San Francisco Part Two: Sunnydale Beckons

            OK, I would never want this blog to be about some J.A.P. who goes on a weekend trip and blogs about the crepes he eats and what powerful lessons he learned, but you know what just bear with me for a few paragraphs. I think we can all agree that I’ve made a decent effort at not doing awful things like foresquare or taking pictures of my salads.

When I was trying to get from Japantown to the Haight via the light rail, I asked some strangers for help. I spoke with a kind of touched middle aged woman with a bob, merlot lipstick, a red pussy pack, and a purple blazer. She was on her way to her weekly poetry group.

I envied her, in the same way I used to envy this purple haired old woman who would show up every Sunday at the Taj Boston for High Tea, dressed to the Nines, Brooch polished, ready to hear some violin BY HER OWN DAMN SELF. How free they must feel! Without the neuroses or self-consciousness that we all face, they could do anything they want and be so far gone that they wouldn’t even realize it. They had really crossed over, and they weren’t coming back.

Of course, as the day went on, nagging thoughts about my body started creeping in, on account of the fact that I haven’t exercised in over a week and I have been eating like a pig on this trip. I went to go see a revivalist screening of Donnie Darko, then boarded a subway to my hostel.

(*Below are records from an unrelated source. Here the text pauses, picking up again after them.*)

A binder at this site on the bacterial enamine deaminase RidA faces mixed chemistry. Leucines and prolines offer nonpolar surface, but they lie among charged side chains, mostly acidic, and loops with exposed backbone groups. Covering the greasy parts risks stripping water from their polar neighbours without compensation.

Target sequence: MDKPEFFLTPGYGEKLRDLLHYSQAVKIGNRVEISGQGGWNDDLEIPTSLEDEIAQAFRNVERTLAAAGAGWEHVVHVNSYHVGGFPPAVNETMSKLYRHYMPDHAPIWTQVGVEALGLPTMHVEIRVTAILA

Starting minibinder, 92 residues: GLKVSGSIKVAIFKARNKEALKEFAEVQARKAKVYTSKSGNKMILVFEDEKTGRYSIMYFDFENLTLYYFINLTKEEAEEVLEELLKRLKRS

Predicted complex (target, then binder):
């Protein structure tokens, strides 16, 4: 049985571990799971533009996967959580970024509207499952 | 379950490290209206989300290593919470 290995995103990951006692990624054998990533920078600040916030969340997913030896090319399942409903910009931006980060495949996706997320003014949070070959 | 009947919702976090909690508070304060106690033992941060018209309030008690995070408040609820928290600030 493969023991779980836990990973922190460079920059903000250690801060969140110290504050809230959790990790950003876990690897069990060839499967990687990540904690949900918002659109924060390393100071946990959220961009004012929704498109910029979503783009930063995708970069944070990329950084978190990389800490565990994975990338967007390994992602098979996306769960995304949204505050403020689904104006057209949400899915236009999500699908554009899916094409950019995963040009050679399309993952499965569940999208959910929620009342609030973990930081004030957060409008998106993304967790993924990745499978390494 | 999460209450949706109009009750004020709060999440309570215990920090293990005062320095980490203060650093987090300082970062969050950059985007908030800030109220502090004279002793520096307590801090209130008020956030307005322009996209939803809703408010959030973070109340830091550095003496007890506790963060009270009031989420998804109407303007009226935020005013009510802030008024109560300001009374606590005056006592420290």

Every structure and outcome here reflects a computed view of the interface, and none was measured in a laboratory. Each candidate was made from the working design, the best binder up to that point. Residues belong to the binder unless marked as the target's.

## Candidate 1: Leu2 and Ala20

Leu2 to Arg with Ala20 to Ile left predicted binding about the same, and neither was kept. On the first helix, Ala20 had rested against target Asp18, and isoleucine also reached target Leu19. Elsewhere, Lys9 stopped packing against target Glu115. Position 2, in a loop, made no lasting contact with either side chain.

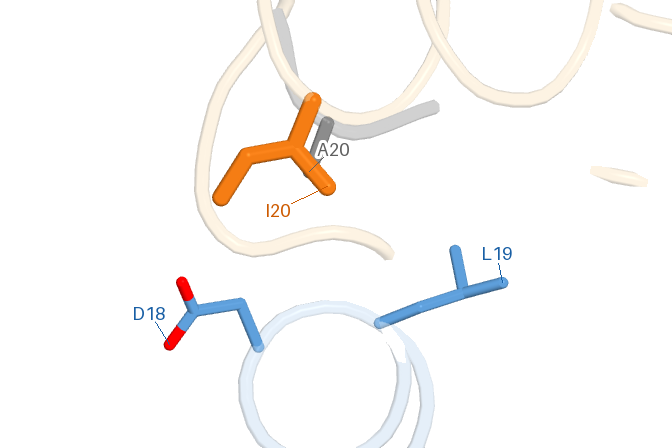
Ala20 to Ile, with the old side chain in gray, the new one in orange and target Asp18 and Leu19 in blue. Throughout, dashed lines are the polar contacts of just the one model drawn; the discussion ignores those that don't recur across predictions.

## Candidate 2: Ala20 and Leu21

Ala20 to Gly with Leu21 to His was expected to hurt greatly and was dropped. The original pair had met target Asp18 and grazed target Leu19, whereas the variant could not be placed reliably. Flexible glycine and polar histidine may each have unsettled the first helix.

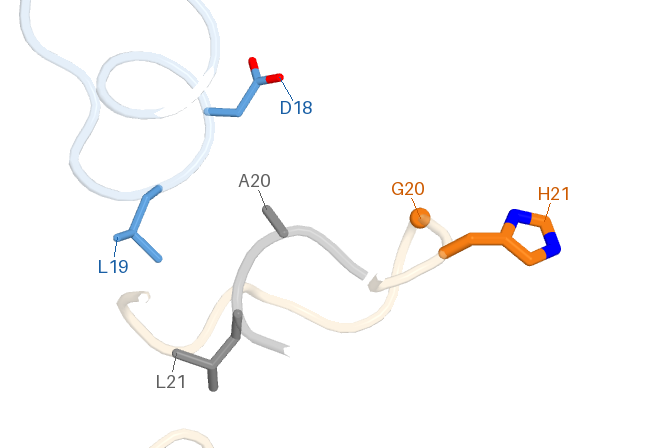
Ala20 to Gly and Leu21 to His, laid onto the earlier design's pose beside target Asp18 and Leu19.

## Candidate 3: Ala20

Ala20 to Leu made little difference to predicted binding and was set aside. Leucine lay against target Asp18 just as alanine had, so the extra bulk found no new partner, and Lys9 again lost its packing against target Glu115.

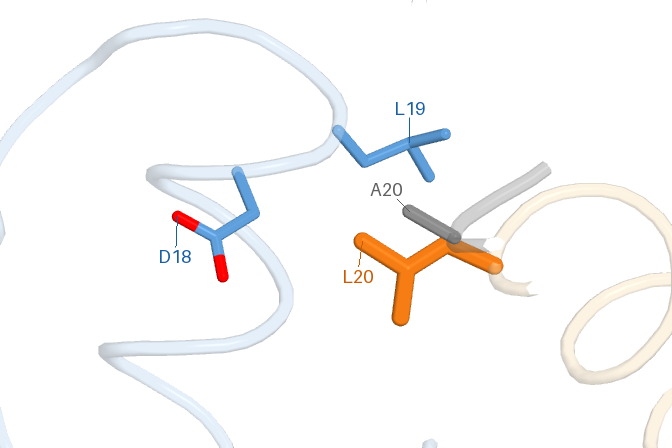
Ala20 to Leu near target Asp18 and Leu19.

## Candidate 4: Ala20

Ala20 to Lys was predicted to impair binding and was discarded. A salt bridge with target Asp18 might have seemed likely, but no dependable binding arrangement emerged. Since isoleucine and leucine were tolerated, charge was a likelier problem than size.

The train was headed towards Sunnydale.

Sunnydale, California.

I spent pretty much 12 hours a day of middle school wishing that I’d get hit by a bus and that I could wake up in Sunnydale, California. This was my Enid moment from Ghost World. When I sat on the train, I knew that I could follow it all the way to the end. I could never get off. But then I wondered if the real Sunnydale is actually really rapey or not, so I decided against it. But regardless – big moment here.

It had been a busy day and I hadn’t really looked in a mirror. I caught myself in the reflection on the train.

I looked insane. Really, really, insane. My hair is as white as Judi Dench’s on a good day. I was wearing thick blue Buddy Holly glasses that covered my entire face. My American Flag tanktop didn’t fit. And I had multiple bags hanging on every flap of skin.

I don’t know who I thought I was before. Seeing myself now, I realized that it was already done: I had already crossed over. I was one of those classy old broads with wild hair and demented clothing. There was no need to worry about standing out or, otherwise, fitting in. I was already someone else entirely.

I’m never going to be noticed for how good my body is. I’m not one of those guys anymore. I’m another species entirely, and I don’t know why I haven’t gotten that yet. It is time to shed my conventional anxieties about my looks and my body and leave those for guys with simpler minds. I’m not destined to be a 37 year old gay man who posts pictures of his abs on instagram.

This was a holy sign. I had ascended. Sunnydale flickered in the distance. The person who was on that Sunnydale train was never going to be any other Gay. It would be something else entirely.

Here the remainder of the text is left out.